NEW YORK — Carl Icahn took Time Warner to the mat Tuesday with an aggressive litany of the conglom’s perceived missteps, post-AOL.
In Icahn’s estimation, those failings include bungling the acquisition of MGM and selling Warner Music and Comedy Central on the cheap.
“In life and in business, there are two cardinal sins. The first is to act precipitously without thought, and the second is not to act at all,” wrote the corporate raider in an open letter to Time Warner shareholders filed with the Securities and Exchange Commission.
TW’s board and management “already committed the first sin … and we believe they are currently in the process of committing the second,” wrote Icahn, who’s been riding the company since the summer to do something dramatic to boost the stock.
Time Warner defended its track record — slashing debt, stabilizing AOL, settling massive lawsuits hanging over from that deal — and indicated that some announcements are on the way. “We look forward to sharing our next steps with our shareholders in the coming weeks,” it said.
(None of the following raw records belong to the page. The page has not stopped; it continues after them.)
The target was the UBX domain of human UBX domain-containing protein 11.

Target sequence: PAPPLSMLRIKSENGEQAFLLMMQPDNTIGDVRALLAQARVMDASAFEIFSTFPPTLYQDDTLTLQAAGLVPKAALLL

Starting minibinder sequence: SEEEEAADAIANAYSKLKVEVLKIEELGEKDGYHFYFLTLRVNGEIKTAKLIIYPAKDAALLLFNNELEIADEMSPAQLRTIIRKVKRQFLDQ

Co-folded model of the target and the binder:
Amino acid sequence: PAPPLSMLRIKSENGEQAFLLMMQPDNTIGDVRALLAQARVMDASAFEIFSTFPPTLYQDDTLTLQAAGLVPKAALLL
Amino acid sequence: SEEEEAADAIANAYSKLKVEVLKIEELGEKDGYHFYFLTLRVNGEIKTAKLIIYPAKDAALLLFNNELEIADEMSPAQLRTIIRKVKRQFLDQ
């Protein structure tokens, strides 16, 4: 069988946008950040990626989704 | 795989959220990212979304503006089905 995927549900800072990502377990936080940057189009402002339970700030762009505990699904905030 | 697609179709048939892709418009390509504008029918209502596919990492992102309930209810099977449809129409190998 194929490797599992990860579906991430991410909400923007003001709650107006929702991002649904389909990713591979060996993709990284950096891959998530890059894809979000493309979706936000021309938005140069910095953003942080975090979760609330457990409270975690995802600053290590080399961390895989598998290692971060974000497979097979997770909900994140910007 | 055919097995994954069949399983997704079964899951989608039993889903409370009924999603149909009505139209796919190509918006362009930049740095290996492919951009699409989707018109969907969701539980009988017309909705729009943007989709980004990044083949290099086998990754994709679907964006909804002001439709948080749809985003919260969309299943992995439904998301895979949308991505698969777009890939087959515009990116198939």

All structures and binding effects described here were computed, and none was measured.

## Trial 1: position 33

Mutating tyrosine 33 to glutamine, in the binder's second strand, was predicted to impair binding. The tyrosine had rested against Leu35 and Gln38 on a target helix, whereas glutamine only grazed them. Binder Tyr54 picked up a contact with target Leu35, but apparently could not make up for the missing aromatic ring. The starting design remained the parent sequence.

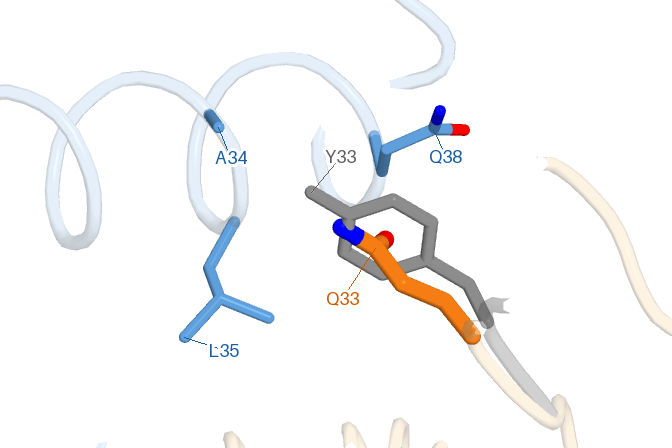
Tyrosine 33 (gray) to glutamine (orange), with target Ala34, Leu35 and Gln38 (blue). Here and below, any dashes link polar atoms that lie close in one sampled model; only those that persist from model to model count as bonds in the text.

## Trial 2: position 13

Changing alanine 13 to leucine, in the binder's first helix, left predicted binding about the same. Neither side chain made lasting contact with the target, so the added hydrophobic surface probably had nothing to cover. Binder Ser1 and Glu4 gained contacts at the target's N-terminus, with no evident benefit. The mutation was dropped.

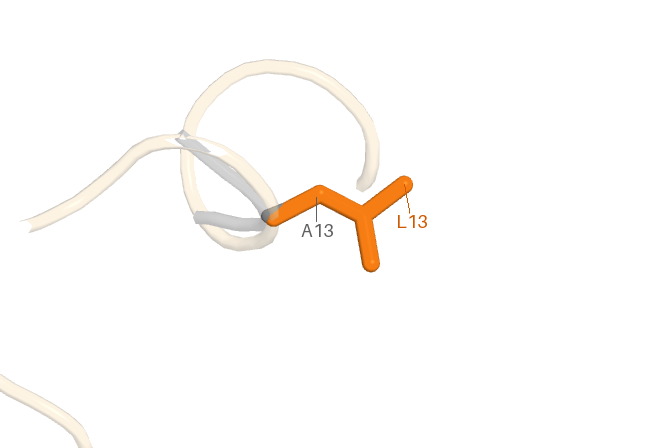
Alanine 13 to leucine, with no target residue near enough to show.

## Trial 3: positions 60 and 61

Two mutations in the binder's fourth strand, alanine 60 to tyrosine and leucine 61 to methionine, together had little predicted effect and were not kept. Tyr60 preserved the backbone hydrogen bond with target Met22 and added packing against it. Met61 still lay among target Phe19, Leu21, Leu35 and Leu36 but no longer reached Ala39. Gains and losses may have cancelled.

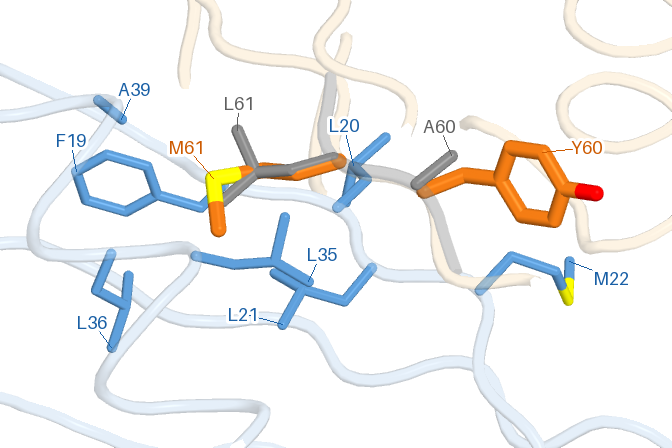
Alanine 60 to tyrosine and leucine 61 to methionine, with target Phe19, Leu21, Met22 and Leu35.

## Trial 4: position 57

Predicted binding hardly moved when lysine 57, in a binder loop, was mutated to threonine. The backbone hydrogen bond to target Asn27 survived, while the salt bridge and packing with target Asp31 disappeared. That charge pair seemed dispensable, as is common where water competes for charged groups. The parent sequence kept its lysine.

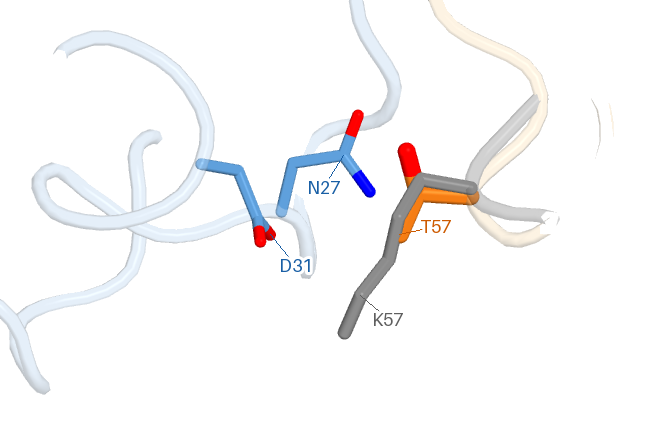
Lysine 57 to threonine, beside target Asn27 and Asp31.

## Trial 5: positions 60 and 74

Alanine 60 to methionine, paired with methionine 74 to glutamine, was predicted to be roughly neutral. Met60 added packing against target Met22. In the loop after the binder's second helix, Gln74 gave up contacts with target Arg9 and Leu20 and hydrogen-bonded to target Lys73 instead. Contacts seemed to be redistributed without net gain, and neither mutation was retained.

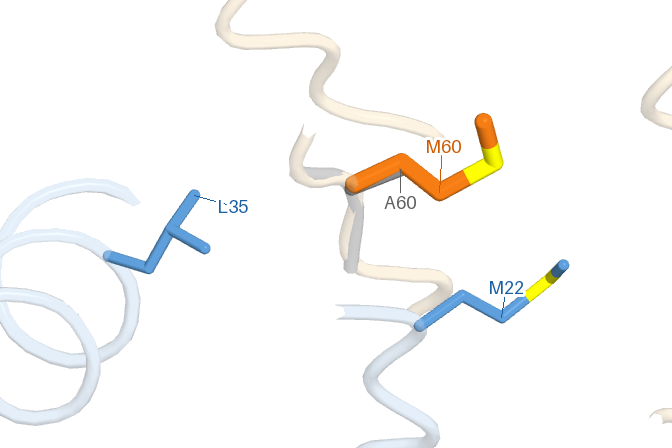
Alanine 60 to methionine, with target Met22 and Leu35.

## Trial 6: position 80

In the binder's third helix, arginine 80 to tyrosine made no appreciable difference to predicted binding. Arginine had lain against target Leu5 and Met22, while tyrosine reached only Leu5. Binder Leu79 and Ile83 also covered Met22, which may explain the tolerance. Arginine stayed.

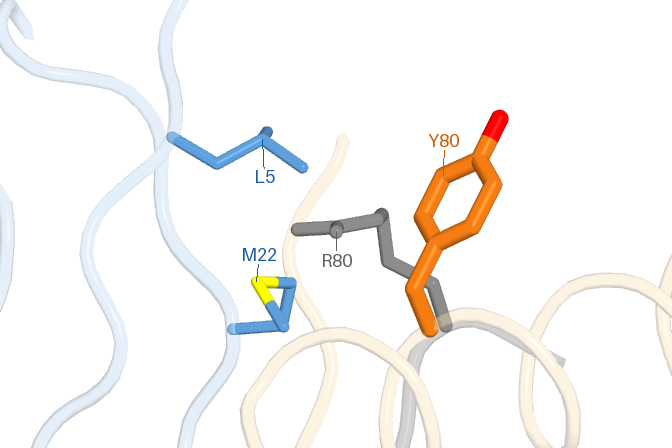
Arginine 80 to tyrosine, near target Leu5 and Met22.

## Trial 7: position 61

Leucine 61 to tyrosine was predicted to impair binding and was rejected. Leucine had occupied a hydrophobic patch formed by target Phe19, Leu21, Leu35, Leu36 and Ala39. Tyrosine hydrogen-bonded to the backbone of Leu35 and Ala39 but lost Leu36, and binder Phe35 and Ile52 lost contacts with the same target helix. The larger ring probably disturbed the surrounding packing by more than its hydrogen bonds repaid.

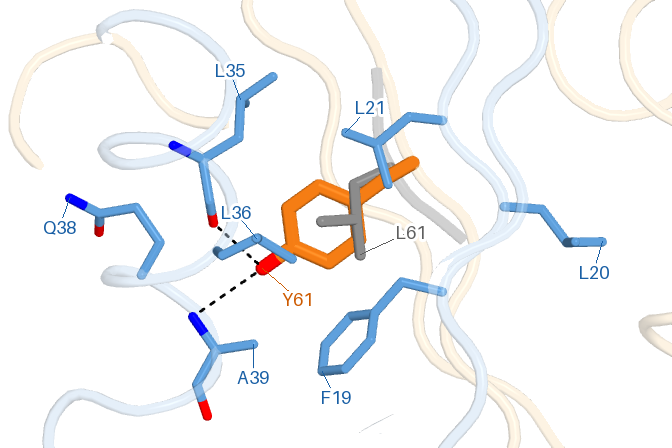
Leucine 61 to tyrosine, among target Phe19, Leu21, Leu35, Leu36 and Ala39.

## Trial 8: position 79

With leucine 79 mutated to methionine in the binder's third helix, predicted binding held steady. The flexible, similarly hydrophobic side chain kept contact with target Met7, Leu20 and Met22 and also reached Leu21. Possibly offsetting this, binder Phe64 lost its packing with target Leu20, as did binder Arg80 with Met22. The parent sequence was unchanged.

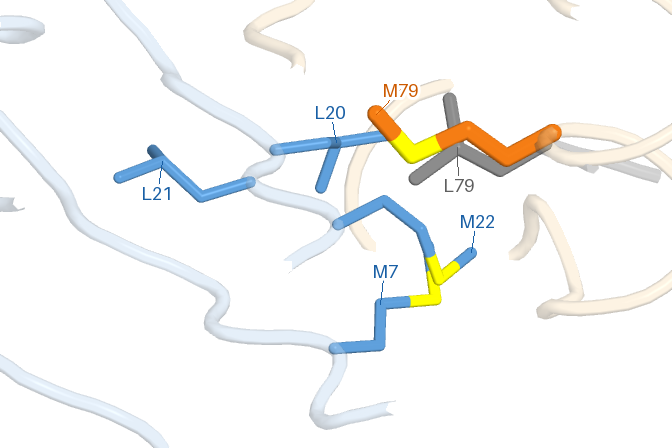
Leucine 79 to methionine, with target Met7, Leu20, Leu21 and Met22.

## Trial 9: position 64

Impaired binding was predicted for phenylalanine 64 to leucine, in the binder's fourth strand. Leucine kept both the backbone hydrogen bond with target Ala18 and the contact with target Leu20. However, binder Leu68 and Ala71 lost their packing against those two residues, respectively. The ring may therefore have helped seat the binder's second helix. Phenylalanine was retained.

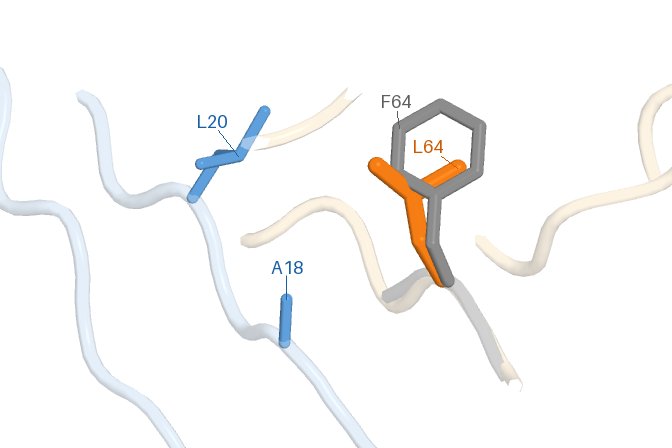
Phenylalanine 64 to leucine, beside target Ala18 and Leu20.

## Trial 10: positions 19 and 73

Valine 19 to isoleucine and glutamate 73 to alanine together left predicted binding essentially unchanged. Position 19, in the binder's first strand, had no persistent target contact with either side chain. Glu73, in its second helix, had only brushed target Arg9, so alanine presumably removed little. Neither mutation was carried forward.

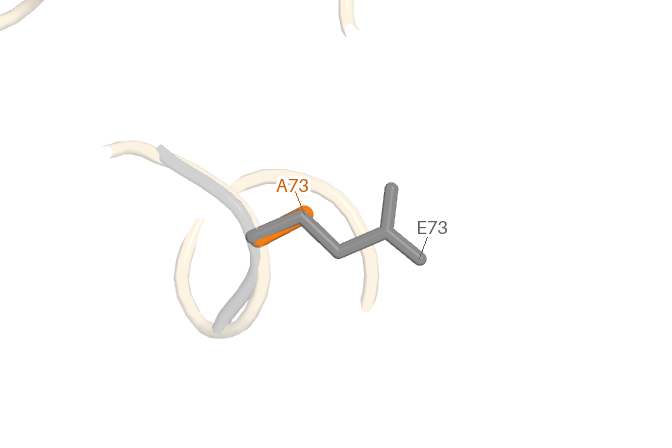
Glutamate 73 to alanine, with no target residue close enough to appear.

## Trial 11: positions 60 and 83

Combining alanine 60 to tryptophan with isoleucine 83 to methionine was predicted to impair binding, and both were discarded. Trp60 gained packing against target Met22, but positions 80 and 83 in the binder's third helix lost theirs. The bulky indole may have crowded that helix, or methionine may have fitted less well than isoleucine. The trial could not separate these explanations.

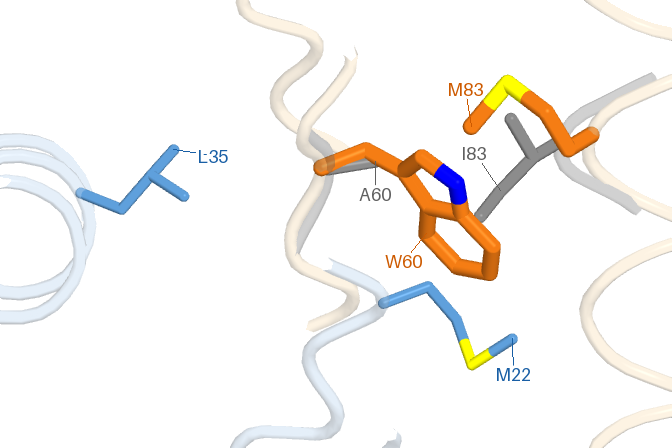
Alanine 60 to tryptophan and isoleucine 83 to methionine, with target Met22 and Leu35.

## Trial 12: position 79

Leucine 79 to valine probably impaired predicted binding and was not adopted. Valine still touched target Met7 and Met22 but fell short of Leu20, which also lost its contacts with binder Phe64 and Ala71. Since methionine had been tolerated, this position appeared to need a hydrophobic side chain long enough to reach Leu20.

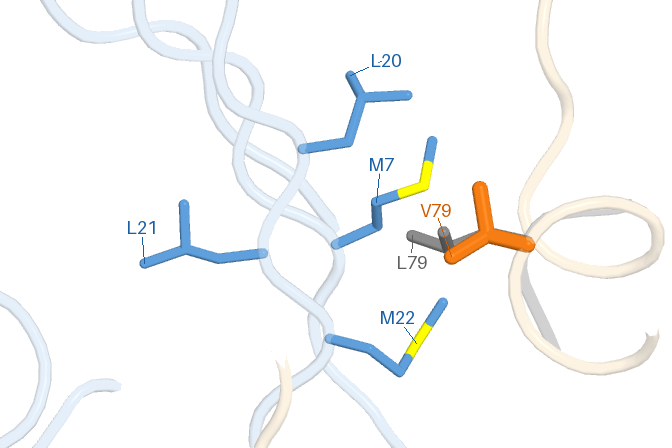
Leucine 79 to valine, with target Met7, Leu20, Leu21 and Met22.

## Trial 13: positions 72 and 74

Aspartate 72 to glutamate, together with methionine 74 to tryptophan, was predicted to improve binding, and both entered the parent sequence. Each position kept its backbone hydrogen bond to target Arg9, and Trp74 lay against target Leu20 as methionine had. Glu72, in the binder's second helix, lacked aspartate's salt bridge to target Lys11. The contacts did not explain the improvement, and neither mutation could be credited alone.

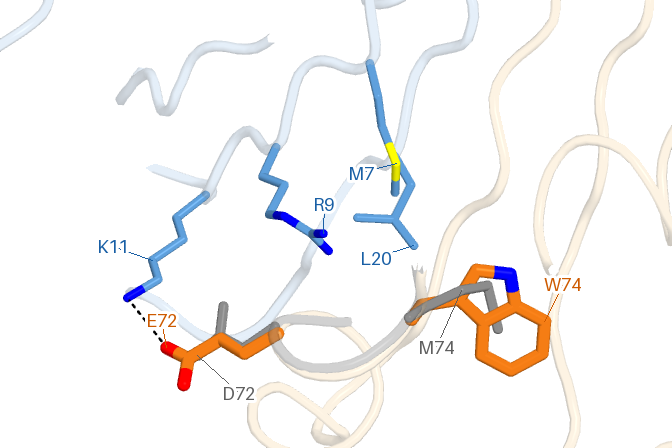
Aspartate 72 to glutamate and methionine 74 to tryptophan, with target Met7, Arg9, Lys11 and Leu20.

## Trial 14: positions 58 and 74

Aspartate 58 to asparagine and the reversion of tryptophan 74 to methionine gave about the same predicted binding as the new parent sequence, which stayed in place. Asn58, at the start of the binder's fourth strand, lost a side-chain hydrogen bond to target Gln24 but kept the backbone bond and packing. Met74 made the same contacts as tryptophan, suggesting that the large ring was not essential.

TW is talking with Microsoft about the software giant taking a stake in AOL. The acquisition of Adelphia Communications is pending, and so is the spinoff of 16% of Time Warner Cable — a move Icahn called “akin to inaction.”
Time Warner said its management, led by chairman-CEO Richard Parsons, is open to “constructive ideas from knowledgeable people.”
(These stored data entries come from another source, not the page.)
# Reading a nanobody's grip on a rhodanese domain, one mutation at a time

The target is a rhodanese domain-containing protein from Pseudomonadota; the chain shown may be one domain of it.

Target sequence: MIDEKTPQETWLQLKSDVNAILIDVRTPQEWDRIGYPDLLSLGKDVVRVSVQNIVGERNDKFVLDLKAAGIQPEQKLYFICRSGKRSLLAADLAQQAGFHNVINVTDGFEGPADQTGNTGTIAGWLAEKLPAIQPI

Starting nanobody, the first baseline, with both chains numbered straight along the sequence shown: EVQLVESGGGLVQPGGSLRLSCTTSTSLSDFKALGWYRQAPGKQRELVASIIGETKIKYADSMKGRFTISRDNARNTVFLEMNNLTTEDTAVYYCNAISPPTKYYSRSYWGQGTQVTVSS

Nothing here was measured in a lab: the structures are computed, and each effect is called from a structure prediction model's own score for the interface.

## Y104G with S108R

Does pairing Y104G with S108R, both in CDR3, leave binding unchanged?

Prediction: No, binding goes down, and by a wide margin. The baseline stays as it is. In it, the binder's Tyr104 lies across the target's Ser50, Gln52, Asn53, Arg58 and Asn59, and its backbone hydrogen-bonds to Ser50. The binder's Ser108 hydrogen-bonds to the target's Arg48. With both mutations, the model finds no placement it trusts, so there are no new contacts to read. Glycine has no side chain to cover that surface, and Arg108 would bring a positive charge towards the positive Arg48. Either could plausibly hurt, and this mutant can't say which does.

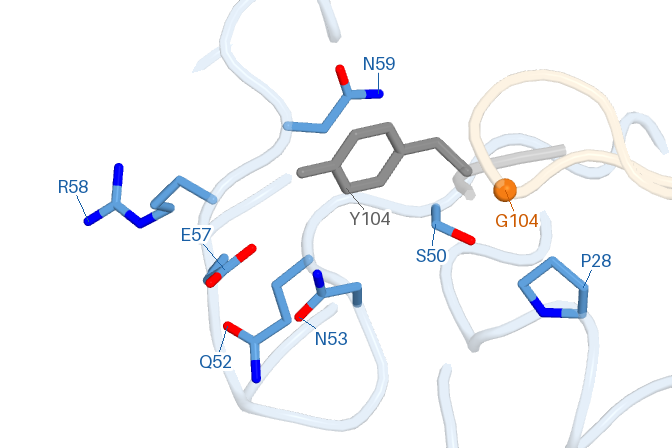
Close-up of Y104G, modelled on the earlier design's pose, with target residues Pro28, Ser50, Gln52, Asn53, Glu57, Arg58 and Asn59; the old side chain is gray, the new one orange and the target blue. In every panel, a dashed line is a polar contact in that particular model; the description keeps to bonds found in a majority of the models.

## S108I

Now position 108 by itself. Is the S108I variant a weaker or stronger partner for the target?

Parsons and Icahn met once several months ago. It’s been downhill from there. Icahn has partnered with a handful of hedge funds and is hoping to attract more. He bought some stock and said he may try to put up some alternate candidates for election to TW’s board of directors at the next annual meeting — “bringing a new voice for shareholders to the board.”
He reminded investors that 12 of the company’s 15 current directors — seven from Time Warner and five from the AOL side — approved the merger with AOL, including the Netco’s former topper, Steve Case.
Wall Street, however, has mostly sided with Parsons, who’s been a steadying presence following the emotional and financial fallout from the AOL debacle. Time Warner was $30 billion in debt.
And at the time it went down, the $1.2 billion sale of TW’s half of Comedy Central was well received. The sale of Warner Music for $2.6 billion was regarded as something of a coup, given the shaky state of that biz. In any case, TW still owns a chunk of the company and has an option to boost its holding.
WMG’s market cap is now about $2.5 billion.
Time Warner came off awkwardly in its pursuit of MGM, citing fiscal discipline for walking away from the deal, only to put in a higher bid at the 11th hour when it was too late. The Lion went to Sony, Comcast and a group of financial investors. Still, most investors were relieved the deal didn’t go through.
Icahn has a point when he notes Time Warner has promoted its own broadband service, Road Runner, for years, yet never effectively promoted AOL or integrated AOL with this platform. The two are now better integrated, but AOL has lost millions of dial-up subscribers over the past four years.
Icahn, in his letter, called TW’s cost structure bloated, citing fancy digs at Columbus Circle, and said he plans to hire a consultant over the next few weeks “to analyze and compare Time Warner’s costs to its peers … including … perquisites afforded the board and top management.”